さいしょに
今回は畠山重忠(はたけやま しげただ)の父であり畠山氏の祖である畠山重能(しげよし)が大成功を収める大蔵合戦までを調べてみよう。この後、平治の乱で仲の良かった源義朝が敗死すると畠山重能は平家に従って20年に渡り平氏の家人として苦汁をなめていたらしいのですが、その話は次回で…
1.秩父畠山氏
畠山氏は、桓武平氏高望王(たかもちおう)の子・平良文(たいらの よしふみ)の子孫で秩父平氏の一族、武蔵国男衾郡の畠山(・菅谷)を本拠とする在地領主でした。

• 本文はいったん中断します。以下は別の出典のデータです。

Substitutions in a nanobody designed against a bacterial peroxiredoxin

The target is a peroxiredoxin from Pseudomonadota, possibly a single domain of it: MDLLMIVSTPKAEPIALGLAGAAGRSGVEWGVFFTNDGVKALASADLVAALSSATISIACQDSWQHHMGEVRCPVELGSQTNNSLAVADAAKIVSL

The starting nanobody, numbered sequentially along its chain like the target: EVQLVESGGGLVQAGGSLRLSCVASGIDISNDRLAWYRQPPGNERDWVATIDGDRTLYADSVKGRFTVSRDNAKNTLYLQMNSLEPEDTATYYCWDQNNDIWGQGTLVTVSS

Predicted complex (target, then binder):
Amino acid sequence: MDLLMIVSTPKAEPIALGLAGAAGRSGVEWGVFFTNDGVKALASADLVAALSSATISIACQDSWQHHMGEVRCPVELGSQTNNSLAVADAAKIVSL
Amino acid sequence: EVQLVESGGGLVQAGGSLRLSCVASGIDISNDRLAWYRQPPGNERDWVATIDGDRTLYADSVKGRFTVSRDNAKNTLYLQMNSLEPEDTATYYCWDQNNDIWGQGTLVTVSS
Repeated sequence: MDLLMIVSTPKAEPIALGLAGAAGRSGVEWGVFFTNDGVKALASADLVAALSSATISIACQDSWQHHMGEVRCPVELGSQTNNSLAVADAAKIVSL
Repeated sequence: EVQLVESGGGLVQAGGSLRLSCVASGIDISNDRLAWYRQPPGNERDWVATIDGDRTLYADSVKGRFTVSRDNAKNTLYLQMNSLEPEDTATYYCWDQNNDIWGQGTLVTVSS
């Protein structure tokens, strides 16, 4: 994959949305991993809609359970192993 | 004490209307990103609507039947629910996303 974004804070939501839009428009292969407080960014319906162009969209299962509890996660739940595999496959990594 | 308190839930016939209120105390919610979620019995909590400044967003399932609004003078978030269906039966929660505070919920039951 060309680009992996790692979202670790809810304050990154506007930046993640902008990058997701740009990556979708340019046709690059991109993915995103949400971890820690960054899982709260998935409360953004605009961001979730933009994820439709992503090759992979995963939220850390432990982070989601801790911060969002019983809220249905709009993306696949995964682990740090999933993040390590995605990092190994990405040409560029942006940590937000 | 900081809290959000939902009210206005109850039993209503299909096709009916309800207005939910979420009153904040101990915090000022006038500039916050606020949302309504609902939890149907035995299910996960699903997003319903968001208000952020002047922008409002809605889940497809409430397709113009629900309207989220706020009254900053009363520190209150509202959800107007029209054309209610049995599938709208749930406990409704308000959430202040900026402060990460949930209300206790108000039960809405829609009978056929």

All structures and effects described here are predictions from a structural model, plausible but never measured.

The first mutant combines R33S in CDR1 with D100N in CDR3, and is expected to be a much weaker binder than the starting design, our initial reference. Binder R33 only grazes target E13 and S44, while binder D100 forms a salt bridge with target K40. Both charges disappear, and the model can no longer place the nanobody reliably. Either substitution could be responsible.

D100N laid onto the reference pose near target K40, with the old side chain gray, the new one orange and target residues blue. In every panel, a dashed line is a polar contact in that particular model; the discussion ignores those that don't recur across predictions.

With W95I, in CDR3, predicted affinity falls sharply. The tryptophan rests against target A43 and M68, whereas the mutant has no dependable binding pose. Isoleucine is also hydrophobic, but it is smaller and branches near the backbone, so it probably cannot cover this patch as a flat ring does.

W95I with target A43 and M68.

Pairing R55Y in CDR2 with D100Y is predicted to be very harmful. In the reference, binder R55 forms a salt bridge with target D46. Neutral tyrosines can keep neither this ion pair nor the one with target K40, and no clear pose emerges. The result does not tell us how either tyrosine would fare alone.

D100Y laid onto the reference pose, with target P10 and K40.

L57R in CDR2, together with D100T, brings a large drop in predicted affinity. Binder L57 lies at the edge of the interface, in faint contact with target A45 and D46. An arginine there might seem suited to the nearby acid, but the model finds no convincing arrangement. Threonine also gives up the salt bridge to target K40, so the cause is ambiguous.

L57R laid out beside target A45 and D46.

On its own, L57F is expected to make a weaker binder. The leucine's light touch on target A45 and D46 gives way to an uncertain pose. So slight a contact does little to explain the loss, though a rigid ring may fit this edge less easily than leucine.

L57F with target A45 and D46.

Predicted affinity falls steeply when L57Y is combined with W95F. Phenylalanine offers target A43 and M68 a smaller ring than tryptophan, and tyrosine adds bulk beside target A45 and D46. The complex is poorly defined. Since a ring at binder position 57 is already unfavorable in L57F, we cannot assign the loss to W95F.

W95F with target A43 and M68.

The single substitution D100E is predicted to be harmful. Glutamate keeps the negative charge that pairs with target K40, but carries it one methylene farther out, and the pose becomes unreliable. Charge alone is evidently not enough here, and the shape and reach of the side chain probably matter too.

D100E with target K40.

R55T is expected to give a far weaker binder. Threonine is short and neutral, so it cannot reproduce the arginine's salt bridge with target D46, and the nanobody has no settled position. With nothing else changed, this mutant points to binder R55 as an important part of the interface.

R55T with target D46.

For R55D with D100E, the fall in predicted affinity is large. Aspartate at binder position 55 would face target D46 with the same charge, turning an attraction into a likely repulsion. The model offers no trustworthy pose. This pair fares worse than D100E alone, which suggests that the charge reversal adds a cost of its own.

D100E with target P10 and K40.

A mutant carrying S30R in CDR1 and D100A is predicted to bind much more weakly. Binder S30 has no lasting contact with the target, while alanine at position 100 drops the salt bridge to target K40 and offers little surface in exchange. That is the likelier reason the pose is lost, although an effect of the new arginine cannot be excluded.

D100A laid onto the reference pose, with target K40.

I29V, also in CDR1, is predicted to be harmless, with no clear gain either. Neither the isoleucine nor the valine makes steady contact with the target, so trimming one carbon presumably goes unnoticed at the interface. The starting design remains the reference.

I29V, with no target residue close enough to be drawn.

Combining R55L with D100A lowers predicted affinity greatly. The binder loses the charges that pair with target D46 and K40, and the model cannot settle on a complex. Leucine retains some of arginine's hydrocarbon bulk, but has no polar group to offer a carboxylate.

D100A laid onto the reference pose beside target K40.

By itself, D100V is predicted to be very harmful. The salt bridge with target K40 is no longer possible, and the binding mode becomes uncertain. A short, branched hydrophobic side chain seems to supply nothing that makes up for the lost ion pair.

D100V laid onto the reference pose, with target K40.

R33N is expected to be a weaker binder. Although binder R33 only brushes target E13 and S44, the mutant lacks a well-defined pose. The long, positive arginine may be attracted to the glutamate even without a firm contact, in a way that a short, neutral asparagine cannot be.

畠山重忠の父・重能のころは後述するように他の東国武士と同様、畠山氏も源氏と仲が良かったようです。
ちなみに高望王の子・良持(よしまさ)の子が平将門(たいらの まさかど)で、高望王の子・国香(くにか)の子・貞盛(さだもり・将門の乱で功績をあげた)系統から平清盛(たいらのきよもり)を輩出する伊勢平氏が出ることになります。
2.秩父重綱
11世紀末から12世紀前半、平良文の5代のちの秩父重綱(ちちぶ しげつな)は武蔵国内の武士と連携し、武蔵国衙の有力在庁(武蔵留守居所総検校・武蔵惣追捕使と考えられる)として、武蔵北西部の霊場慈光寺とも連携し、河内源氏に臣従するかたわら、関東の有力国衙在庁の大田氏や千葉氏とも婚姻関係を結び、「秩父」は滝口(天皇の護衛役)の家柄にもなります。いわば、武蔵国衙、中央軍事貴族としての河内源氏、中央政界、武蔵の地域社会にネットワークを持つ有力武士の地位の土台を築きました。
3.大蔵合戦
ところが秩父重綱の死後、秩父平氏家督争いと河内源氏の内紛が絡んで争いが起きます。
- 畠山重能(畠山流)の争いvs秩父重隆(河越流・家督)
- 南関東の勢力圏とする源義平vs信濃・上野から北武蔵に入った源義賢
この2つの争いで双方が手を組んで、
- 畠山重能・源義平・平児玉氏(秩父氏)vs秩父重隆・源義賢
ついに源義平が源義賢・秩父重隆を殺害して1155年に大蔵合戦(おおくらかっせん)が起きます。結局この合戦は畠山重能側が勝利しました。
4.畠山重能が大蔵合戦で得たもの
畠山重能が大蔵合戦で得たものは大きかったです。
(1)秩父平氏嫡流の族長(平姓秩父氏の家督)を継承
- 武蔵国最有力在庁(推定)
- 秩父平氏嫡流(平姓秩父氏)の本拠地・大蔵地域の確保
(2)摂関家領武蔵国稲毛荘の成立(1156年前後)に関与
- →「畠山庄司重能」という通称
- しかし「畠山荘」という荘園の存在を示す資料の不在
「男衾郡畠山郷」であった可能性も
畠山重能の子・重忠の弟に「下口(渋口)六郎宗」→渋口郷は稲毛荘内の地名
しかし「畠山荘」という荘園の存在を示す資料の不在で所説あります
- 「男衾郡畠山郷」であった可能性も
- 畠山重能の子・重忠の弟に「下口(渋口)六郎宗」
→渋口郷は稲毛荘内の地名
5.大蔵合戦後の畠山重能は
- 摂関家・武蔵国司藤原信頼(ふじわらの のぶより)・源義朝(みなもとの よしとも)父子と連携した荘園形成
- 1155から1156年ころの畠山重能は、河内源氏と結びついた武蔵国最有力の武士
家系図を書こうとしたがなかな大変で作成次第アップしますね。m(__)m。